→ **WHAT YOU NEED TO DO**
Set down exactly the entries below, beginning at their first line and ending at the line with "Here is the".
━━ EXERCISE INPUT ━━
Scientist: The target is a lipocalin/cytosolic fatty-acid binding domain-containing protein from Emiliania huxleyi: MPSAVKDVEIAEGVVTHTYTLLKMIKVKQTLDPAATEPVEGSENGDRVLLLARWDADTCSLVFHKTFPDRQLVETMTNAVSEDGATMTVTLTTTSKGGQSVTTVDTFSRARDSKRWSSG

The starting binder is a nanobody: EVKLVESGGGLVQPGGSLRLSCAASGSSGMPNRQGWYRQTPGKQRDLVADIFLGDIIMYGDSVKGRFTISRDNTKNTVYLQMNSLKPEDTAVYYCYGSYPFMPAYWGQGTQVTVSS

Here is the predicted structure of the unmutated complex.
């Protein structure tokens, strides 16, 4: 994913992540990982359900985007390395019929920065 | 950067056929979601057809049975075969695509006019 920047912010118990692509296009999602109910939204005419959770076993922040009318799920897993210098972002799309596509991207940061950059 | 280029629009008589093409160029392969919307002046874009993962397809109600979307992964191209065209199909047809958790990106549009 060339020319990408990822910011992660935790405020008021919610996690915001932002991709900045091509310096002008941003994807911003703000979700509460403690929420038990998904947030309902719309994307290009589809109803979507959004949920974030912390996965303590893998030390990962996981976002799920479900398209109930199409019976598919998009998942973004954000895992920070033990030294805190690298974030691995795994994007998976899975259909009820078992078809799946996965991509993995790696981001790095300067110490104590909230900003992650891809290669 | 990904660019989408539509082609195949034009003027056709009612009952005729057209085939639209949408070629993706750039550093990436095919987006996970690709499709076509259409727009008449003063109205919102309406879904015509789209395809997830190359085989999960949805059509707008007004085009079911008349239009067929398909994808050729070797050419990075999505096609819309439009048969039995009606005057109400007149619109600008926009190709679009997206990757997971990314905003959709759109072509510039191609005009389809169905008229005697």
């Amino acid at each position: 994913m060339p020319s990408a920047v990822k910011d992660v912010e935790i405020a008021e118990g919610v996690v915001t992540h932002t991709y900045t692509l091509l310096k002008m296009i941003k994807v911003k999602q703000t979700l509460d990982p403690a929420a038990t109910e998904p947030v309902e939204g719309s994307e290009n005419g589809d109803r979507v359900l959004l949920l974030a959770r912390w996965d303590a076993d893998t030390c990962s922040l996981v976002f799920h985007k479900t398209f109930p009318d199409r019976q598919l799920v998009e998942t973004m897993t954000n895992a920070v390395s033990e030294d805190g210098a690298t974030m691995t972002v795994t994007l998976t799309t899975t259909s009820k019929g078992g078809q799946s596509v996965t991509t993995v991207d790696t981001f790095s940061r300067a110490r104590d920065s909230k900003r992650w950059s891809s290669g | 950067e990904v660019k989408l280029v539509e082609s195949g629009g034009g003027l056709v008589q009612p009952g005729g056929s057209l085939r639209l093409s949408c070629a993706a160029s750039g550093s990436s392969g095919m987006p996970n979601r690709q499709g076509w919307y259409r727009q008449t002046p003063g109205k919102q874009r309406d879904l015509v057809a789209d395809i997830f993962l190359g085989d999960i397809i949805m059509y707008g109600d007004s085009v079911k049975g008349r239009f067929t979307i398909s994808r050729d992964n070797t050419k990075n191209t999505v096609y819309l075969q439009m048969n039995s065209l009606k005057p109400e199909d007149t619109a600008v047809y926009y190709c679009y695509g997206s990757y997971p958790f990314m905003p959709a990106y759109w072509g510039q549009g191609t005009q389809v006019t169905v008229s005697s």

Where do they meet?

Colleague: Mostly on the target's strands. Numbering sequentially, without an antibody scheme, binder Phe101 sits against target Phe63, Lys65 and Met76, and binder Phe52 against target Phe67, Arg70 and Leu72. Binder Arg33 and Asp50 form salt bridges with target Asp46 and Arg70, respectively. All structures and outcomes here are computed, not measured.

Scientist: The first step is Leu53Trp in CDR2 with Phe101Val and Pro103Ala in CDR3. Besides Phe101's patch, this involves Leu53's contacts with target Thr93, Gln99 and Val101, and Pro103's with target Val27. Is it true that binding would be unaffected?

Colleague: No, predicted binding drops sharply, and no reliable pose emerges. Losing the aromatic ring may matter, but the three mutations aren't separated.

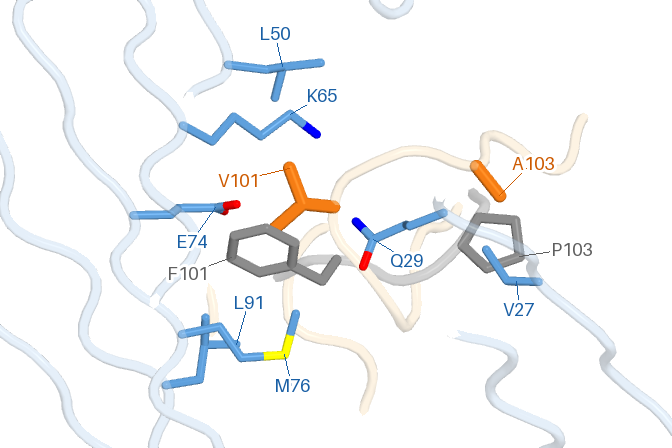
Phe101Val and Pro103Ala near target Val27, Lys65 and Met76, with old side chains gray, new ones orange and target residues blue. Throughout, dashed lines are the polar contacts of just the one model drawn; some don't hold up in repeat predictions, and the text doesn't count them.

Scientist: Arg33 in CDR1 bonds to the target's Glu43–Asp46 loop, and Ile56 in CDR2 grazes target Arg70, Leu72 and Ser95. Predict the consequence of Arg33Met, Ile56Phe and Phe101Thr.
━━━
→ **ANSWER AREA**
Scientist: The target is a lipocalin/cytosolic fatty-acid binding domain-containing protein from Emiliania huxleyi: MPSAVKDVEIAEGVVTHTYTLLKMIKVKQTLDPAATEPVEGSENGDRVLLLARWDADTCSLVFHKTFPDRQLVETMTNAVSEDGATMTVTLTTTSKGGQSVTTVDTFSRARDSKRWSSG

The starting binder is a nanobody: EVKLVESGGGLVQPGGSLRLSCAASGSSGMPNRQGWYRQTPGKQRDLVADIFLGDIIMYGDSVKGRFTISRDNTKNTVYLQMNSLKPEDTAVYYCYGSYPFMPAYWGQGTQVTVSS

Here is the predicted structure of the unmutated complex.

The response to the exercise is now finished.